É aqui que entra a distinção kantiana entre autonomia e
heteronomia. A pessoa só pode assumir-se como um fim em si mesmo se for
autónoma, ou seja, se se guiar pela sua razão em todas as dimensões da sua
vida, inclusive no campo da moralidade. A autonomia, neste sentido, significa
independência racional (aquilo a que Kant também chama maioridade) – a palavra
autonomia tem origem em duas palavras gregas: ‘autos’, que significa ‘si
próprio’ e ‘nomos’ que significa ‘norma’ ou ‘lei’, daqui se depreende que quem
é autónomo segue as suas próprias leis, ou seja, não está dependente de normas
morais exteriores.

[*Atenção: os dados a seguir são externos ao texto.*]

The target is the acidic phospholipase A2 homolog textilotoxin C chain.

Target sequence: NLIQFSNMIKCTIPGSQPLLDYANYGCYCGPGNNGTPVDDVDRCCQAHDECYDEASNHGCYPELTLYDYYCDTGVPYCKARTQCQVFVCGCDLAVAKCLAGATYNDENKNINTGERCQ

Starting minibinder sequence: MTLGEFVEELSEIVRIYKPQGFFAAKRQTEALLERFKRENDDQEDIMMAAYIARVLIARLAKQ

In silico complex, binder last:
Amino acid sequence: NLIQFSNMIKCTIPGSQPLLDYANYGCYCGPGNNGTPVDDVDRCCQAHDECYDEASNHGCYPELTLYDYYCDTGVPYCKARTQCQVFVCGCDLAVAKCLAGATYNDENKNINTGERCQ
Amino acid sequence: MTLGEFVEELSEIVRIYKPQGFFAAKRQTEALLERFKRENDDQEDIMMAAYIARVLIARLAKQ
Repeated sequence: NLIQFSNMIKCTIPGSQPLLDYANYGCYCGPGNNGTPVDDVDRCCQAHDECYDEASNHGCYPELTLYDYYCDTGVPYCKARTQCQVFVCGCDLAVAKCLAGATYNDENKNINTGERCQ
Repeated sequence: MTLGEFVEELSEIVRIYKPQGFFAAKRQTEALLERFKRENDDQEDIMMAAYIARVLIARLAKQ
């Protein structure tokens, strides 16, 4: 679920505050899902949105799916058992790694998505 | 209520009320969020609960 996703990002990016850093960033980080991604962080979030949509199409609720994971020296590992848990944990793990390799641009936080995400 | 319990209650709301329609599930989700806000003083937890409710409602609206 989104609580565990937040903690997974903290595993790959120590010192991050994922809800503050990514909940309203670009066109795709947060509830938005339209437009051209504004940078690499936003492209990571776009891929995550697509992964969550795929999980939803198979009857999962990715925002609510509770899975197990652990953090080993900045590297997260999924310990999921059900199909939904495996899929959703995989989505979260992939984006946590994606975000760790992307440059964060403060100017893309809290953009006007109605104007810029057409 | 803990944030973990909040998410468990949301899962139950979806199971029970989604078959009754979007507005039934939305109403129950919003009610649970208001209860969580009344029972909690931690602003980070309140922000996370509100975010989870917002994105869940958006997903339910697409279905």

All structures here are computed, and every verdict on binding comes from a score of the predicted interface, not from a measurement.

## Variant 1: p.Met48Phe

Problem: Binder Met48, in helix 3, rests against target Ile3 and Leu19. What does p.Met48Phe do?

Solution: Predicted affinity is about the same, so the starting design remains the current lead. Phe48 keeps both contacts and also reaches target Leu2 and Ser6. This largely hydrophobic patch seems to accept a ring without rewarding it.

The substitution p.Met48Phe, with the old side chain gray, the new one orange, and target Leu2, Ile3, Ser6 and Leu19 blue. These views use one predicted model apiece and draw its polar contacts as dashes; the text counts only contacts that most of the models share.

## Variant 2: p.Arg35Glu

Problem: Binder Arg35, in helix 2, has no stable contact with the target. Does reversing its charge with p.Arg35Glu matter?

Isto é interessante, porque, de acordo com Kant, se
seguirmos a nossa razão estamos a ser autónomos e, ao mesmo tempo, estamos a
instituir uma legislação universal, porque a razão é universal (é idêntica em todos
os sujeitos e permite o acordo da ação de todos os sujeitos racionais, se estes
cumprirem a lei moral).
A heteronomia é, pelo contrário, um estado de dependência –
‘heteros’, em Grego antigo significa ‘outro’, o que nos leva a concluir que a
heteronomia significa seguirmos as normas/leis/máximas ditadas por outros, é
sermos dependentes da vontade dos outros (sejam eles pessoas, instituições,
grupos sociais ou a sociedade).
Kant conclui a exposição do seu sistema moral com um elogio à
dignidade da virtude. No reino dos fins, tudo tem um preço ou uma dignidade. Se
algo tem um preço, pode ser trocado por qualquer outra coisa. O que tem
dignidade é único e não pode ser trocado; está além do preço.

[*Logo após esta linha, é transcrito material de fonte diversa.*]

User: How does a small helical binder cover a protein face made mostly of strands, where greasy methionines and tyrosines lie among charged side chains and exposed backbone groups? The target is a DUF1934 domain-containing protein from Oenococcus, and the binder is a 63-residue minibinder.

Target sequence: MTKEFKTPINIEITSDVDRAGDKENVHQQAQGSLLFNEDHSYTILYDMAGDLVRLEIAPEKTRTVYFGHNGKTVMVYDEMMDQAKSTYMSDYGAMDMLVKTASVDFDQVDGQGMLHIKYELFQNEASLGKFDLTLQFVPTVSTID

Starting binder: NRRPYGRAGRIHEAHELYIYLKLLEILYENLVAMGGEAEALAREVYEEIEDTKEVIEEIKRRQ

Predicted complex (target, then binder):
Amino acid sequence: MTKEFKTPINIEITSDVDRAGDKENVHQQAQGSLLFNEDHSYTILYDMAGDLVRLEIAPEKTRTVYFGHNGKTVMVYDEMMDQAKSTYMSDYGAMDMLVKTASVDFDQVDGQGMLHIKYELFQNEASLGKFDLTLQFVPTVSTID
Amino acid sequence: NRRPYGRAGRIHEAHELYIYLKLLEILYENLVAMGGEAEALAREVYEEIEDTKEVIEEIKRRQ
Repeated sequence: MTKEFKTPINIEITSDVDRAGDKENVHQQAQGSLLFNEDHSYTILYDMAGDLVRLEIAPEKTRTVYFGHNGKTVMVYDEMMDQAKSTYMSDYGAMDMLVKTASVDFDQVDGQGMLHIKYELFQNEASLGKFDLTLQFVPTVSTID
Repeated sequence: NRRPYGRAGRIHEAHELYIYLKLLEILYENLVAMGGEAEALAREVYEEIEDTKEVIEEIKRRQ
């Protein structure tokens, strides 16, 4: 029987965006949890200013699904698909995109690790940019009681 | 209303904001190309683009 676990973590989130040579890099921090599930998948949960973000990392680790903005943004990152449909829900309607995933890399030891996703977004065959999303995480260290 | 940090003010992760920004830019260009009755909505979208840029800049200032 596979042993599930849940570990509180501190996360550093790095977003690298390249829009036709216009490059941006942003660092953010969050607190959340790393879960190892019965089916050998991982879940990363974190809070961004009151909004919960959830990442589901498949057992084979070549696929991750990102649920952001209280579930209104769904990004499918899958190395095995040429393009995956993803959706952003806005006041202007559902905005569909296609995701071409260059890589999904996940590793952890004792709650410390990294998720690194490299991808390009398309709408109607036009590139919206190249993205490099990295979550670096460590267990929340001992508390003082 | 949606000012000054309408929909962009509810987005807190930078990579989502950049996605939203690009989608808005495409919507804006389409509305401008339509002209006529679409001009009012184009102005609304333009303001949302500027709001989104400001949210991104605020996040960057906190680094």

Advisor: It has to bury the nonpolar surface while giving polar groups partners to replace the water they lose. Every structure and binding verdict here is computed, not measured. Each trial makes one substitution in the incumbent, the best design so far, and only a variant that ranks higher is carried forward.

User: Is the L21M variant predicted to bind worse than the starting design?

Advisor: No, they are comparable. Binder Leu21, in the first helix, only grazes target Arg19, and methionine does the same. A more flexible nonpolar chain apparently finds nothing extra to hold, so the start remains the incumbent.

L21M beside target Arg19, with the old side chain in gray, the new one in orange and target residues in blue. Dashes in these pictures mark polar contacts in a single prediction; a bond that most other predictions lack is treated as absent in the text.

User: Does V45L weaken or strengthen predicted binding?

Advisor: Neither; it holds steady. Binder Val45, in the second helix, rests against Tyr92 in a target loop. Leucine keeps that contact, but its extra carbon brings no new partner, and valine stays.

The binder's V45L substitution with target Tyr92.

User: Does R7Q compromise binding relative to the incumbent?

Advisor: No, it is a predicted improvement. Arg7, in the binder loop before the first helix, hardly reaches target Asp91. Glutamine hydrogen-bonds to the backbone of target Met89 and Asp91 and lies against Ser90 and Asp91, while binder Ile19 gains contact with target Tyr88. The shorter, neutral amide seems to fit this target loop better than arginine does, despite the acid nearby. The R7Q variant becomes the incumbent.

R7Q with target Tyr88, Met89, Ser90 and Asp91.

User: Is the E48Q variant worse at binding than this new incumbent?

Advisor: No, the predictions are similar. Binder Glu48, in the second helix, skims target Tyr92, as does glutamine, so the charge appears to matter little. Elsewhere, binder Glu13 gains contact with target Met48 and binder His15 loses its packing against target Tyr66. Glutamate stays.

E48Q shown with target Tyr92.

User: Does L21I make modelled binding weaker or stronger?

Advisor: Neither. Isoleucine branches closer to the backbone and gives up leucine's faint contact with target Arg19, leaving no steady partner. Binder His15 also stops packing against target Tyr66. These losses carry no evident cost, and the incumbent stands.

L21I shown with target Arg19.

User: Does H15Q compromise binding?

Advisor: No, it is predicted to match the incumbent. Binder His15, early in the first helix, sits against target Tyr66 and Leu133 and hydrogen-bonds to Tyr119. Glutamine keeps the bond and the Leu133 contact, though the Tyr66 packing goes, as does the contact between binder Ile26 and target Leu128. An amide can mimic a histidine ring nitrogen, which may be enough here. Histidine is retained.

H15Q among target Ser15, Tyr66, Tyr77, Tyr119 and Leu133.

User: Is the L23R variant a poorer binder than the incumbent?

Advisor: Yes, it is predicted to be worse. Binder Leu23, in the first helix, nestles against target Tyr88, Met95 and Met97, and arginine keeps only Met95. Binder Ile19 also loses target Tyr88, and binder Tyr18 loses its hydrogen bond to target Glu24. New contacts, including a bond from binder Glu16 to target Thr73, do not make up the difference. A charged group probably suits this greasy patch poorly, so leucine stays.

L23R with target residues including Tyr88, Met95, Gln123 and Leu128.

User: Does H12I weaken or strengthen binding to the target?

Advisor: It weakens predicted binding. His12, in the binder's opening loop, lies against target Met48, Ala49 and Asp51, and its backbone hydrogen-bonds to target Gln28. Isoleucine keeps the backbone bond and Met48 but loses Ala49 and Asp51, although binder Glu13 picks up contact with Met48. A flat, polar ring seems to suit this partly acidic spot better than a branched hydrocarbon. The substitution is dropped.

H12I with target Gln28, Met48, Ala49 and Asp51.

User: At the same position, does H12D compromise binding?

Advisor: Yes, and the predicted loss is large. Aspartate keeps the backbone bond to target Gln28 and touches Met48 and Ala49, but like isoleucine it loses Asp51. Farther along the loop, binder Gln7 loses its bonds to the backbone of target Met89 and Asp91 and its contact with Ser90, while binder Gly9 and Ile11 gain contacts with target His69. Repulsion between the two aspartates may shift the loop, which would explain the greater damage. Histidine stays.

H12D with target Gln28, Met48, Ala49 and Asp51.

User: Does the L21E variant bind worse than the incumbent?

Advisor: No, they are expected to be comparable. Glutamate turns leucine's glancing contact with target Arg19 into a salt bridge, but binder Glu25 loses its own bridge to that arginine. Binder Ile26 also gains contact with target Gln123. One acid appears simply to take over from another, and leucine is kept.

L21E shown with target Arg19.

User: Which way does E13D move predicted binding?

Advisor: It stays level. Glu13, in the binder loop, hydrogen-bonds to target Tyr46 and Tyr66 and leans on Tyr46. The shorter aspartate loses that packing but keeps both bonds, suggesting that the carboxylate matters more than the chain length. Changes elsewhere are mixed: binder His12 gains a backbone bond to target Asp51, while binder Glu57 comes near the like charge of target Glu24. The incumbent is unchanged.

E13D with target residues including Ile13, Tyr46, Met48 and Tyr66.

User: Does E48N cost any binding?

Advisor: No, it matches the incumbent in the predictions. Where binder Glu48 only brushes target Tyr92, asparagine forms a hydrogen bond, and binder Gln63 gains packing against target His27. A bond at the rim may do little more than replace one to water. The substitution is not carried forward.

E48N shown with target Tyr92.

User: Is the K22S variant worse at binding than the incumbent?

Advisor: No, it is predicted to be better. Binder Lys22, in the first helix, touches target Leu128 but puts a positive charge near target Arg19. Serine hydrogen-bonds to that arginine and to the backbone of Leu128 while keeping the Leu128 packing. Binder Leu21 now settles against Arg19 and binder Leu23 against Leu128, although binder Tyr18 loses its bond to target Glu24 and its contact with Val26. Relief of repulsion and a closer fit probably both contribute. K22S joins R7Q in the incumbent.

A "moralidade, e a humanidade enquanto capaz de moralidade,
são as únicas coisas que têm dignidade. A destreza e a diligência no trabalho
têm um preço venal; a argúcia de espírito, a imaginação viva e as fantasias têm
um preço de sentimento; pelo contrário, a lealdade nas promessas, o bem querer
fundado em princípios (e não no instinto) têm um valor intrínseco." As
palavras de Kant ecoaram ao longo do século XIX e ainda emocionam muitas
pessoas hoje em dia.
Assim, a segunda formulação do imperativo categórico diz-nos que
temos o dever moral de tratar as pessoas como fins em si mesmos e não como
coisas que podem ser usadas para alcançarmos os nossos próprios fins – ou seja,
temos que respeitar a autonomia das outras pessoas, independentemente da sua
condição social ou económica.
Anthony Kenny (Texto adaptado)
Retirado de História Concisa da Filosofia Ocidental, de Anthony
Kenny. Trad. Desidério Murcho, Fernando Martinho, Maria José Figueiredo, Pedro
Santos e Rui Cabral (Temas e Debates, 1999).